**Problem to work on**
If an entry includes an image, drop the image and copy the rest verbatim.

**Extracted information**
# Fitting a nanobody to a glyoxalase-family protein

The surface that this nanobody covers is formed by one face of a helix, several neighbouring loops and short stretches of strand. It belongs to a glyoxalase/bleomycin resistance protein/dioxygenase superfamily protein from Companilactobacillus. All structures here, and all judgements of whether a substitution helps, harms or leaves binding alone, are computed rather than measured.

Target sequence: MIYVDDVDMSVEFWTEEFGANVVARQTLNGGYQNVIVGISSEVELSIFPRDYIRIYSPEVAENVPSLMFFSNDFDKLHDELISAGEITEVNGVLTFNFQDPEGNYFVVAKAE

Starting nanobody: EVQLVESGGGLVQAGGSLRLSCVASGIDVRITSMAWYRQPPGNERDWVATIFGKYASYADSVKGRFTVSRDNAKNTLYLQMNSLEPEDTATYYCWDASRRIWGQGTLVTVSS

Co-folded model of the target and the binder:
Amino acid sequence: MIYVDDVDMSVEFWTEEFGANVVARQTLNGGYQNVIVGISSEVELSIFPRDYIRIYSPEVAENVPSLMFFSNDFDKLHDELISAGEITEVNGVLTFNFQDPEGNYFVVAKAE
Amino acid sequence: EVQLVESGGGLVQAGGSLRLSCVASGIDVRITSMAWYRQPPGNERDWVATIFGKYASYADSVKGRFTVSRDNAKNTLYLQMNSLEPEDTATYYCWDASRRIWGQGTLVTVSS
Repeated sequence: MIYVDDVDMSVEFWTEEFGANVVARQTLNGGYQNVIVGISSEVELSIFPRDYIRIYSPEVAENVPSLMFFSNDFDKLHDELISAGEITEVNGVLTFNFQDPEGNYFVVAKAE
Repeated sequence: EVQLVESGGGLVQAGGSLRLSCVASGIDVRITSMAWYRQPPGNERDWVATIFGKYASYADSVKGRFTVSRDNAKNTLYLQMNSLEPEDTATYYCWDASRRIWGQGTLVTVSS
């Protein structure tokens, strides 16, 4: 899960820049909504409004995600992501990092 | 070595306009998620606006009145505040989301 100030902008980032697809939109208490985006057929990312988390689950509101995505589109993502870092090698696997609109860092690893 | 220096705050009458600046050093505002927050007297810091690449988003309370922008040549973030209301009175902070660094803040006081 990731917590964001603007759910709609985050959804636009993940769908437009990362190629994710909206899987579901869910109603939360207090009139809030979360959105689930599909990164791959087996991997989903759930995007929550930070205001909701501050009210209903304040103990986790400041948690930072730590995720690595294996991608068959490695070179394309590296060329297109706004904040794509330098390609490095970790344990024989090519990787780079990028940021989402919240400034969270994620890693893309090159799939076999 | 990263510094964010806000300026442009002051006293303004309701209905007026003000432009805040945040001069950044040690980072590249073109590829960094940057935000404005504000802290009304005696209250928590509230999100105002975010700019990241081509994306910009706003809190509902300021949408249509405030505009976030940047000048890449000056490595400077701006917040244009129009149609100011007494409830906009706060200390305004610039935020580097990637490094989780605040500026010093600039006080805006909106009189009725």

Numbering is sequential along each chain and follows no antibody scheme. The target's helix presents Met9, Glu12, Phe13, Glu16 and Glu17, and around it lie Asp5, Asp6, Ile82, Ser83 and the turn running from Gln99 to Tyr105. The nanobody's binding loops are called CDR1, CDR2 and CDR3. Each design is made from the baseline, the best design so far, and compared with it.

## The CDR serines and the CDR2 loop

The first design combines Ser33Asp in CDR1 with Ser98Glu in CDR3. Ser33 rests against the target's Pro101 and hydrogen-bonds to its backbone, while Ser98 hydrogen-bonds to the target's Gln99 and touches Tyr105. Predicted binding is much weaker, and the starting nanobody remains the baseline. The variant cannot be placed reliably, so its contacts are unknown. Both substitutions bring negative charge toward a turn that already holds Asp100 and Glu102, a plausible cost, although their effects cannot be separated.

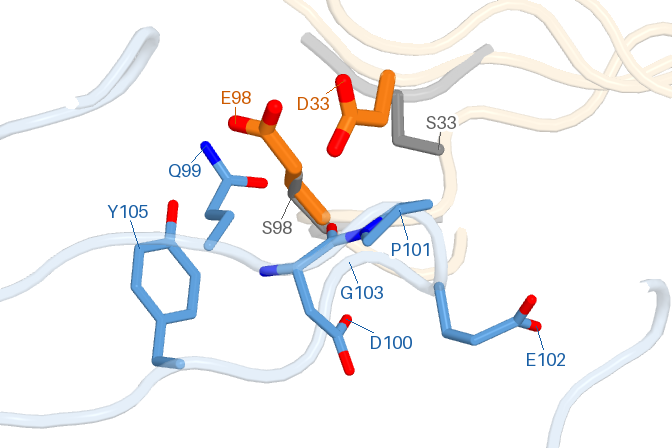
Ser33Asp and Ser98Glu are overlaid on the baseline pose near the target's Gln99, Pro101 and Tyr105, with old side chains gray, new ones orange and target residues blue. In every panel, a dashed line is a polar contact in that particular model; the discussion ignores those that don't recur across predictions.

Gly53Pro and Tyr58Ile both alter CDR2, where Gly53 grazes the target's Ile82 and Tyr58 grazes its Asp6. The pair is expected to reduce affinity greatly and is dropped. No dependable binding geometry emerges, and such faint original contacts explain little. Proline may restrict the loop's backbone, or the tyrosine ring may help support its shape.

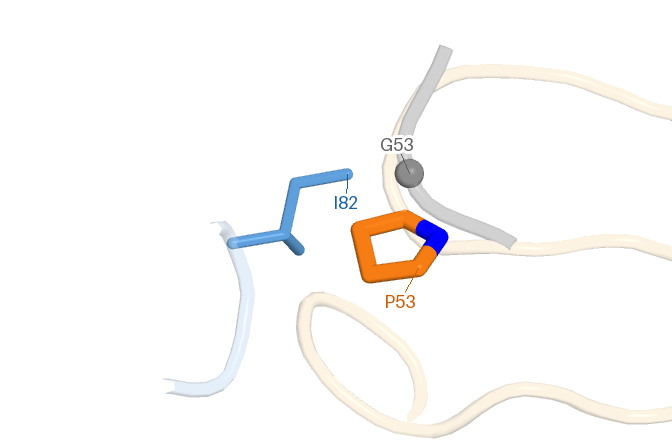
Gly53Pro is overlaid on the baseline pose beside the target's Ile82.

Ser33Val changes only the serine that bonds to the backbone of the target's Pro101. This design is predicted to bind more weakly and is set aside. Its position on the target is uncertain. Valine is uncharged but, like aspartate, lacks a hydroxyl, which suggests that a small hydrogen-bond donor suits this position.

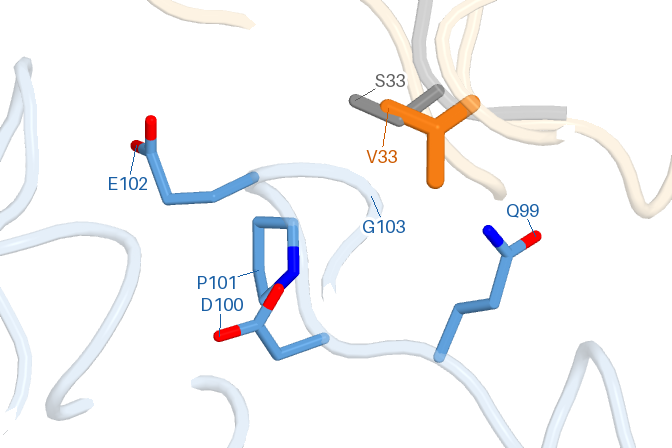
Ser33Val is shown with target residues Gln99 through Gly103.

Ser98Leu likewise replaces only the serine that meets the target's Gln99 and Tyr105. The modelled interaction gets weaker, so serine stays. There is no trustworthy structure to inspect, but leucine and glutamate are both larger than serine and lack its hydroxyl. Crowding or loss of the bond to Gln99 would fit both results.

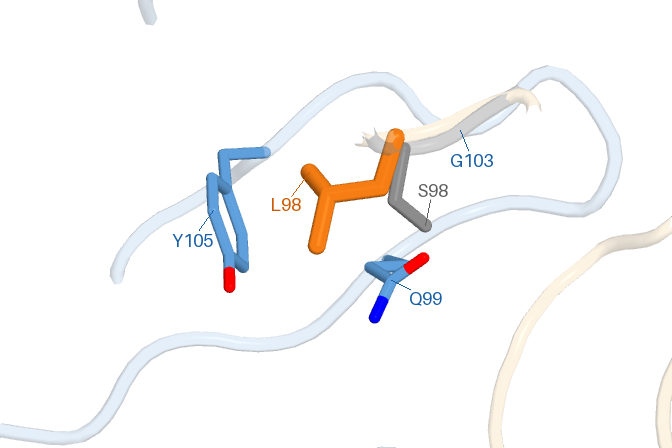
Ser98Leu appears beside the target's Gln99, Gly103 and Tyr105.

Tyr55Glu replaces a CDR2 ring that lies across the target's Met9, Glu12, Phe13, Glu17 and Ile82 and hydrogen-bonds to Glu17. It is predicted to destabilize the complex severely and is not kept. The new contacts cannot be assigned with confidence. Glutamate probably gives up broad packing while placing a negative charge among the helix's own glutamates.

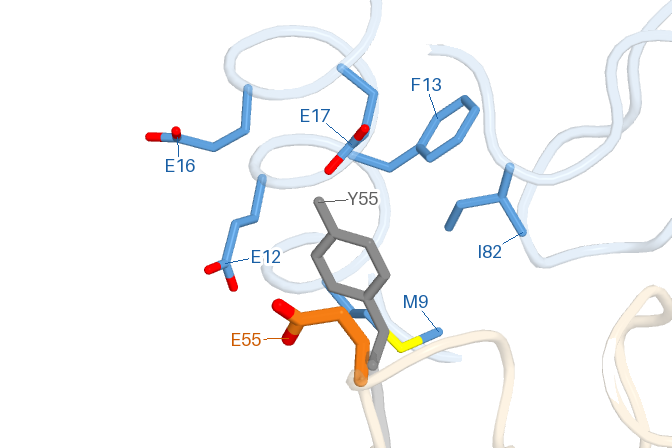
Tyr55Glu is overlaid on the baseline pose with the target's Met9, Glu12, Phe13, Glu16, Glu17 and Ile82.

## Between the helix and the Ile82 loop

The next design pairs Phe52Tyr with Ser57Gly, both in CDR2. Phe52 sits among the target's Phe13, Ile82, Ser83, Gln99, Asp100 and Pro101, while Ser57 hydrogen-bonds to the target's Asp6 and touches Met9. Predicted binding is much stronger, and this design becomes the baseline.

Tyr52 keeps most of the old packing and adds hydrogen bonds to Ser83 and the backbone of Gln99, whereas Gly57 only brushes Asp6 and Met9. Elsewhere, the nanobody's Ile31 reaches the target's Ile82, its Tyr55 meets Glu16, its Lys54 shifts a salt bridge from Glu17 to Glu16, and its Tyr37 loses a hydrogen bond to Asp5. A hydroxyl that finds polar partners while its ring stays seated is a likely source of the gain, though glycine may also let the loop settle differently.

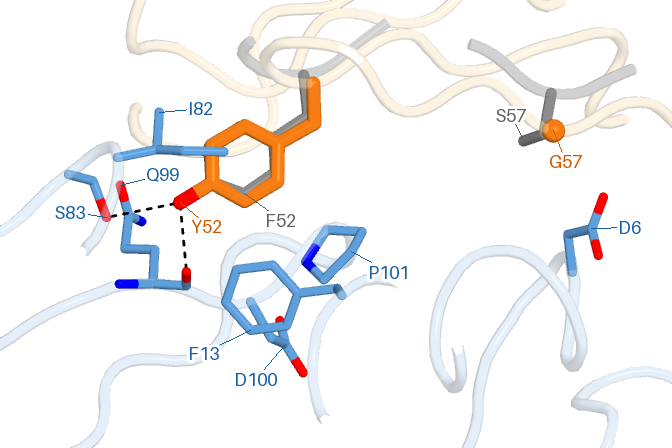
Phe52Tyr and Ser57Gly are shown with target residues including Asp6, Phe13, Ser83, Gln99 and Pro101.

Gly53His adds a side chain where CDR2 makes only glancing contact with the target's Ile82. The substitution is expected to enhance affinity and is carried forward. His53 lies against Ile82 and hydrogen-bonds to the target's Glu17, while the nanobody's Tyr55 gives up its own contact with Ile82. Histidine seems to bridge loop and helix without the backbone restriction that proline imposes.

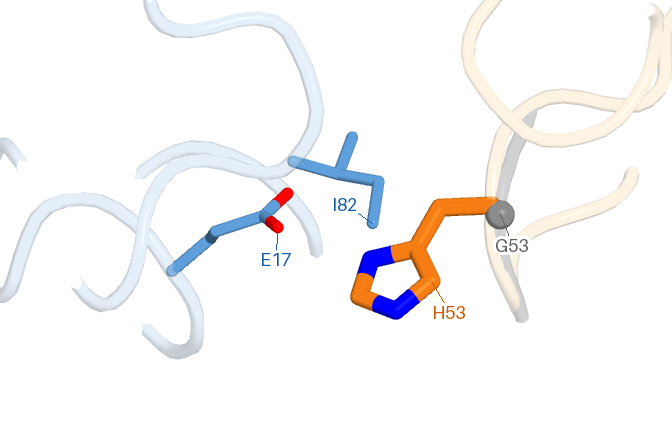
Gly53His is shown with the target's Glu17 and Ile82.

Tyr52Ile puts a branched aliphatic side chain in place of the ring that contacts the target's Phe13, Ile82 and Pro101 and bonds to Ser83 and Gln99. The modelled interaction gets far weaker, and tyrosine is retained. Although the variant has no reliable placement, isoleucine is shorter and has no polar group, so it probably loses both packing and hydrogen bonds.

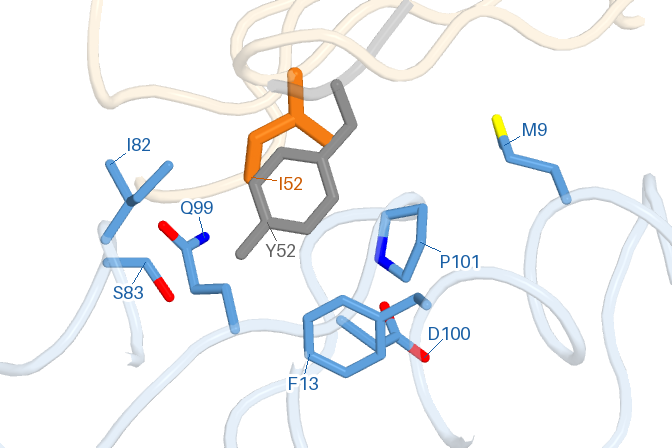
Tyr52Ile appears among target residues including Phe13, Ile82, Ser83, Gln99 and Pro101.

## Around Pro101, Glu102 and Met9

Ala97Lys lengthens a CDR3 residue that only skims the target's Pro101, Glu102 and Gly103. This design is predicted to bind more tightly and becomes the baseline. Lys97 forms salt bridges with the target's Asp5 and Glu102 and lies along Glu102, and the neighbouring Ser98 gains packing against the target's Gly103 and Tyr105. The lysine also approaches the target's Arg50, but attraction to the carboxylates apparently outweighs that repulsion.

**Answer box**
# Fitting a nanobody to a glyoxalase-family protein

The surface that this nanobody covers is formed by one face of a helix, several neighbouring loops and short stretches of strand. It belongs to a glyoxalase/bleomycin resistance protein/dioxygenase superfamily protein from Companilactobacillus. All structures here, and all judgements of whether a substitution helps, harms or leaves binding alone, are computed rather than measured.

Target sequence: MIYVDDVDMSVEFWTEEFGANVVARQTLNGGYQNVIVGISSEVELSIFPRDYIRIYSPEVAENVPSLMFFSNDFDKLHDELISAGEITEVNGVLTFNFQDPEGNYFVVAKAE

Starting nanobody: EVQLVESGGGLVQAGGSLRLSCVASGIDVRITSMAWYRQPPGNERDWVATIFGKYASYADSVKGRFTVSRDNAKNTLYLQMNSLEPEDTATYYCWDASRRIWGQGTLVTVSS

Co-folded model of the target and the binder:
Amino acid sequence: MIYVDDVDMSVEFWTEEFGANVVARQTLNGGYQNVIVGISSEVELSIFPRDYIRIYSPEVAENVPSLMFFSNDFDKLHDELISAGEITEVNGVLTFNFQDPEGNYFVVAKAE
Amino acid sequence: EVQLVESGGGLVQAGGSLRLSCVASGIDVRITSMAWYRQPPGNERDWVATIFGKYASYADSVKGRFTVSRDNAKNTLYLQMNSLEPEDTATYYCWDASRRIWGQGTLVTVSS
Repeated sequence: MIYVDDVDMSVEFWTEEFGANVVARQTLNGGYQNVIVGISSEVELSIFPRDYIRIYSPEVAENVPSLMFFSNDFDKLHDELISAGEITEVNGVLTFNFQDPEGNYFVVAKAE
Repeated sequence: EVQLVESGGGLVQAGGSLRLSCVASGIDVRITSMAWYRQPPGNERDWVATIFGKYASYADSVKGRFTVSRDNAKNTLYLQMNSLEPEDTATYYCWDASRRIWGQGTLVTVSS
């Protein structure tokens, strides 16, 4: 899960820049909504409004995600992501990092 | 070595306009998620606006009145505040989301 100030902008980032697809939109208490985006057929990312988390689950509101995505589109993502870092090698696997609109860092690893 | 220096705050009458600046050093505002927050007297810091690449988003309370922008040549973030209301009175902070660094803040006081 990731917590964001603007759910709609985050959804636009993940769908437009990362190629994710909206899987579901869910109603939360207090009139809030979360959105689930599909990164791959087996991997989903759930995007929550930070205001909701501050009210209903304040103990986790400041948690930072730590995720690595294996991608068959490695070179394309590296060329297109706004904040794509330098390609490095970790344990024989090519990787780079990028940021989402919240400034969270994620890693893309090159799939076999 | 990263510094964010806000300026442009002051006293303004309701209905007026003000432009805040945040001069950044040690980072590249073109590829960094940057935000404005504000802290009304005696209250928590509230999100105002975010700019990241081509994306910009706003809190509902300021949408249509405030505009976030940047000048890449000056490595400077701006917040244009129009149609100011007494409830906009706060200390305004610039935020580097990637490094989780605040500026010093600039006080805006909106009189009725």

Numbering is sequential along each chain and follows no antibody scheme. The target's helix presents Met9, Glu12, Phe13, Glu16 and Glu17, and around it lie Asp5, Asp6, Ile82, Ser83 and the turn running from Gln99 to Tyr105. The nanobody's binding loops are called CDR1, CDR2 and CDR3. Each design is made from the baseline, the best design so far, and compared with it.

## The CDR serines and the CDR2 loop

The first design combines Ser33Asp in CDR1 with Ser98Glu in CDR3. Ser33 rests against the target's Pro101 and hydrogen-bonds to its backbone, while Ser98 hydrogen-bonds to the target's Gln99 and touches Tyr105. Predicted binding is much weaker, and the starting nanobody remains the baseline. The variant cannot be placed reliably, so its contacts are unknown. Both substitutions bring negative charge toward a turn that already holds Asp100 and Glu102, a plausible cost, although their effects cannot be separated.

Ser33Asp and Ser98Glu are overlaid on the baseline pose near the target's Gln99, Pro101 and Tyr105, with old side chains gray, new ones orange and target residues blue. In every panel, a dashed line is a polar contact in that particular model; the discussion ignores those that don't recur across predictions.

Gly53Pro and Tyr58Ile both alter CDR2, where Gly53 grazes the target's Ile82 and Tyr58 grazes its Asp6. The pair is expected to reduce affinity greatly and is dropped. No dependable binding geometry emerges, and such faint original contacts explain little. Proline may restrict the loop's backbone, or the tyrosine ring may help support its shape.

Gly53Pro is overlaid on the baseline pose beside the target's Ile82.

Ser33Val changes only the serine that bonds to the backbone of the target's Pro101. This design is predicted to bind more weakly and is set aside. Its position on the target is uncertain. Valine is uncharged but, like aspartate, lacks a hydroxyl, which suggests that a small hydrogen-bond donor suits this position.

Ser33Val is shown with target residues Gln99 through Gly103.

Ser98Leu likewise replaces only the serine that meets the target's Gln99 and Tyr105. The modelled interaction gets weaker, so serine stays. There is no trustworthy structure to inspect, but leucine and glutamate are both larger than serine and lack its hydroxyl. Crowding or loss of the bond to Gln99 would fit both results.

Ser98Leu appears beside the target's Gln99, Gly103 and Tyr105.

Tyr55Glu replaces a CDR2 ring that lies across the target's Met9, Glu12, Phe13, Glu17 and Ile82 and hydrogen-bonds to Glu17. It is predicted to destabilize the complex severely and is not kept. The new contacts cannot be assigned with confidence. Glutamate probably gives up broad packing while placing a negative charge among the helix's own glutamates.

Tyr55Glu is overlaid on the baseline pose with the target's Met9, Glu12, Phe13, Glu16, Glu17 and Ile82.

## Between the helix and the Ile82 loop

The next design pairs Phe52Tyr with Ser57Gly, both in CDR2. Phe52 sits among the target's Phe13, Ile82, Ser83, Gln99, Asp100 and Pro101, while Ser57 hydrogen-bonds to the target's Asp6 and touches Met9. Predicted binding is much stronger, and this design becomes the baseline.

Tyr52 keeps most of the old packing and adds hydrogen bonds to Ser83 and the backbone of Gln99, whereas Gly57 only brushes Asp6 and Met9. Elsewhere, the nanobody's Ile31 reaches the target's Ile82, its Tyr55 meets Glu16, its Lys54 shifts a salt bridge from Glu17 to Glu16, and its Tyr37 loses a hydrogen bond to Asp5. A hydroxyl that finds polar partners while its ring stays seated is a likely source of the gain, though glycine may also let the loop settle differently.

Phe52Tyr and Ser57Gly are shown with target residues including Asp6, Phe13, Ser83, Gln99 and Pro101.

Gly53His adds a side chain where CDR2 makes only glancing contact with the target's Ile82. The substitution is expected to enhance affinity and is carried forward. His53 lies against Ile82 and hydrogen-bonds to the target's Glu17, while the nanobody's Tyr55 gives up its own contact with Ile82. Histidine seems to bridge loop and helix without the backbone restriction that proline imposes.

Gly53His is shown with the target's Glu17 and Ile82.

Tyr52Ile puts a branched aliphatic side chain in place of the ring that contacts the target's Phe13, Ile82 and Pro101 and bonds to Ser83 and Gln99. The modelled interaction gets far weaker, and tyrosine is retained. Although the variant has no reliable placement, isoleucine is shorter and has no polar group, so it probably loses both packing and hydrogen bonds.

Tyr52Ile appears among target residues including Phe13, Ile82, Ser83, Gln99 and Pro101.

## Around Pro101, Glu102 and Met9

Ala97Lys lengthens a CDR3 residue that only skims the target's Pro101, Glu102 and Gly103. This design is predicted to bind more tightly and becomes the baseline. Lys97 forms salt bridges with the target's Asp5 and Glu102 and lies along Glu102, and the neighbouring Ser98 gains packing against the target's Gly103 and Tyr105. The lysine also approaches the target's Arg50, but attraction to the carboxylates apparently outweighs that repulsion.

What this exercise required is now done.